─── SOURCE DATA

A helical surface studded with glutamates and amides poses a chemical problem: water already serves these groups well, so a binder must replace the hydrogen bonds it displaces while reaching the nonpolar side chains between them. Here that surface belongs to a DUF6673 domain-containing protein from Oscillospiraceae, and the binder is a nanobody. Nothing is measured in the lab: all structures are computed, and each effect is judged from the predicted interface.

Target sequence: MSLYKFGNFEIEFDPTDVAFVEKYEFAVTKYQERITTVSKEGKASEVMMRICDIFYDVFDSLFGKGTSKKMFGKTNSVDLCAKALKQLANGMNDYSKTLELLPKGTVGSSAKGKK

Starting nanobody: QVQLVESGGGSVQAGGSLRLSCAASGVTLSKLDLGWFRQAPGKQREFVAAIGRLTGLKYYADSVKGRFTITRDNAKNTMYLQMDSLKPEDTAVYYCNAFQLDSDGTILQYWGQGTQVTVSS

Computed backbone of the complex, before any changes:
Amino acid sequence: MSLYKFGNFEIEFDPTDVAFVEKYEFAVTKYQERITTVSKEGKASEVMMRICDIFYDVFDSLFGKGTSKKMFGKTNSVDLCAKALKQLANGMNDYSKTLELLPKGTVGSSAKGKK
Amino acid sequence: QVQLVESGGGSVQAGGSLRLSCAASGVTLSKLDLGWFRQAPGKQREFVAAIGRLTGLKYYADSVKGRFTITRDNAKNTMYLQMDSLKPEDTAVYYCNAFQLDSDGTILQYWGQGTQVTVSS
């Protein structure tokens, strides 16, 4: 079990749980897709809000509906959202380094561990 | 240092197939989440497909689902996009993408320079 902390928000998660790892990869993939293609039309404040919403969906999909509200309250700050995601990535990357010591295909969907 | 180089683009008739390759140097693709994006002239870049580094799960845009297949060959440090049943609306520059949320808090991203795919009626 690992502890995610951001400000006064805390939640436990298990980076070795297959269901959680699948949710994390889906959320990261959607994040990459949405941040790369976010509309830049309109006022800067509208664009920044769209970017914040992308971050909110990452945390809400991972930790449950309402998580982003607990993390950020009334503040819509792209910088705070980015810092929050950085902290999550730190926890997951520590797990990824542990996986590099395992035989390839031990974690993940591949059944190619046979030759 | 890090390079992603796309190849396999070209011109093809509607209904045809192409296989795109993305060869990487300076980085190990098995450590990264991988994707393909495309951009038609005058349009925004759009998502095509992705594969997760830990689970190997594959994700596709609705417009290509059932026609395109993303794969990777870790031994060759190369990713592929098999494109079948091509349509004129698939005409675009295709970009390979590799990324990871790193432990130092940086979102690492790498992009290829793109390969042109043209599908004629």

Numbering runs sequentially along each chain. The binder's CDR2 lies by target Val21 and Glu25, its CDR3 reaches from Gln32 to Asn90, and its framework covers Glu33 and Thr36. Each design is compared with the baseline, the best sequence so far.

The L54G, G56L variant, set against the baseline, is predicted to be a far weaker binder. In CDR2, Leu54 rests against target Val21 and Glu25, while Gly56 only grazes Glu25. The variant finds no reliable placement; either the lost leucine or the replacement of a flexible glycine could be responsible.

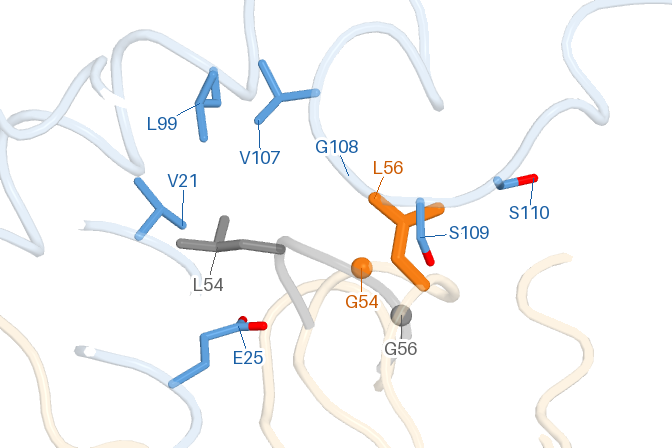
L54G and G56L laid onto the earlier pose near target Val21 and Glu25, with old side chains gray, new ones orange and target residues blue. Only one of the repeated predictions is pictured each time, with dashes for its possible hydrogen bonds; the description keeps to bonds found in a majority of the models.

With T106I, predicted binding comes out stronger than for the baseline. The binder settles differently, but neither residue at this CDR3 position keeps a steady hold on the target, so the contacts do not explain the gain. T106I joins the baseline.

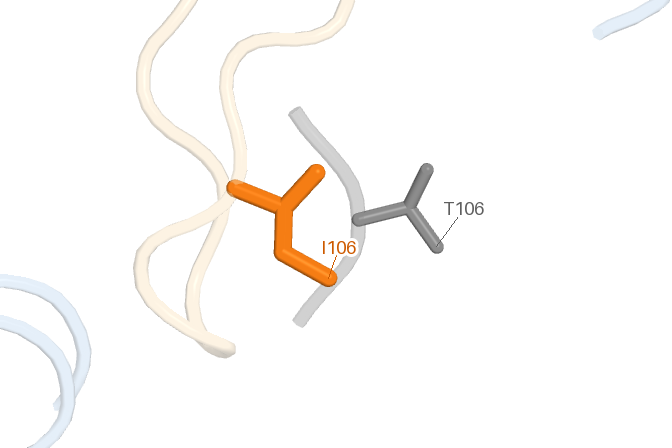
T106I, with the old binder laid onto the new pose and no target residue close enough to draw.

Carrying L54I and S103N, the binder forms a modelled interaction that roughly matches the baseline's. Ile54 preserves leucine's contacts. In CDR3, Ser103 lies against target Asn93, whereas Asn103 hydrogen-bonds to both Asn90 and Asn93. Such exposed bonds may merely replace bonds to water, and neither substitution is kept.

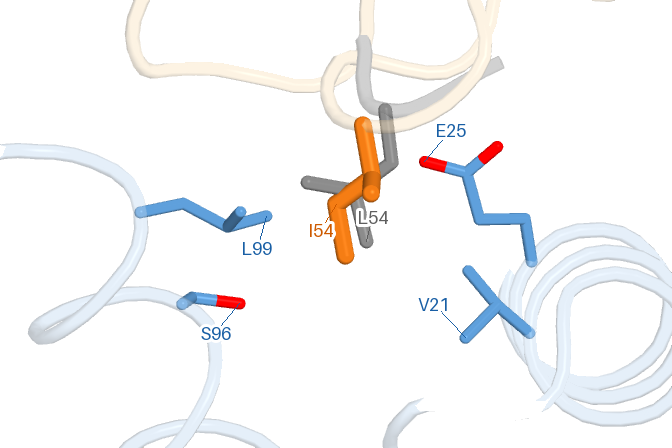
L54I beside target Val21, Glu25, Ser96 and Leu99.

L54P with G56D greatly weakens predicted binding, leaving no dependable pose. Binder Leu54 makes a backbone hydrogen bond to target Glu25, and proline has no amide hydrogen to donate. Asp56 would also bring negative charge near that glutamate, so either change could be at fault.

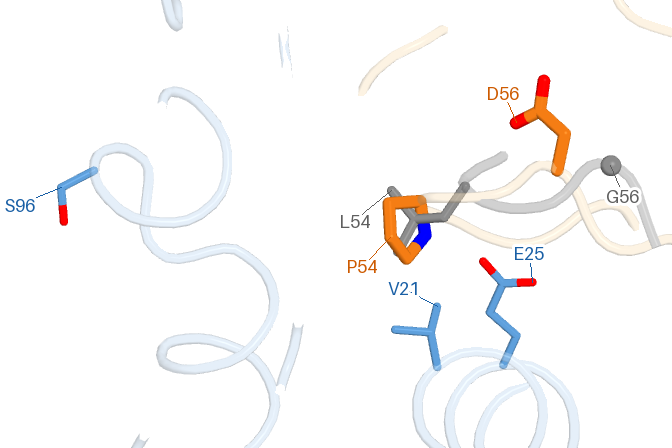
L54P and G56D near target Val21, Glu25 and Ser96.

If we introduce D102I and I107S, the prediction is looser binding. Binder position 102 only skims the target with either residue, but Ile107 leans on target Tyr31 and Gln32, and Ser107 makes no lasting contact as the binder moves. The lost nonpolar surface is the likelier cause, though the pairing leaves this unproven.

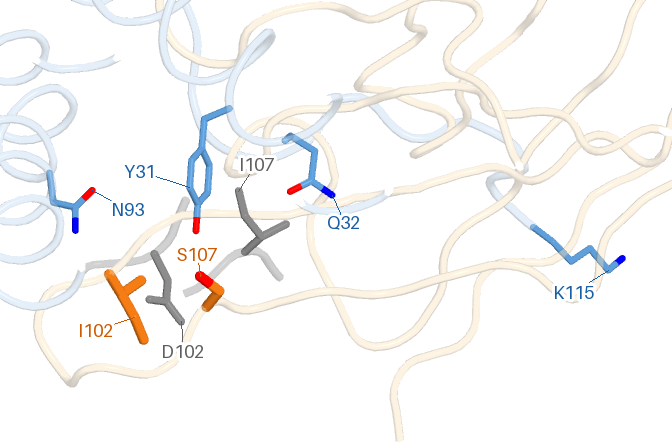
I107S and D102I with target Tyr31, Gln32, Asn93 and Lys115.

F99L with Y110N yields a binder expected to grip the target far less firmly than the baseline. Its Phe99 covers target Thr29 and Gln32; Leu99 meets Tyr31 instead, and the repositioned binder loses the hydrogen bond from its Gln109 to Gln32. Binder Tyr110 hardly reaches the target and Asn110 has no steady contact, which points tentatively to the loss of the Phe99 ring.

──────

TASK PROMPT: Take only the lines above from the one that has "Numbering runs sequentially" through the one that has "L54G and G56L" and reproduce them exactly, omitting any pictures.

YOUR RESPONSE:
Numbering runs sequentially along each chain. The binder's CDR2 lies by target Val21 and Glu25, its CDR3 reaches from Gln32 to Asn90, and its framework covers Glu33 and Thr36. Each design is compared with the baseline, the best sequence so far.

The L54G, G56L variant, set against the baseline, is predicted to be a far weaker binder. In CDR2, Leu54 rests against target Val21 and Glu25, while Gly56 only grazes Glu25. The variant finds no reliable placement; either the lost leucine or the replacement of a flexible glycine could be responsible.

L54G and G56L laid onto the earlier pose near target Val21 and Glu25, with old side chains gray, new ones orange and target residues blue. Only one of the repeated predictions is pictured each time, with dashes for its possible hydrogen bonds; the description keeps to bonds found in a majority of the models.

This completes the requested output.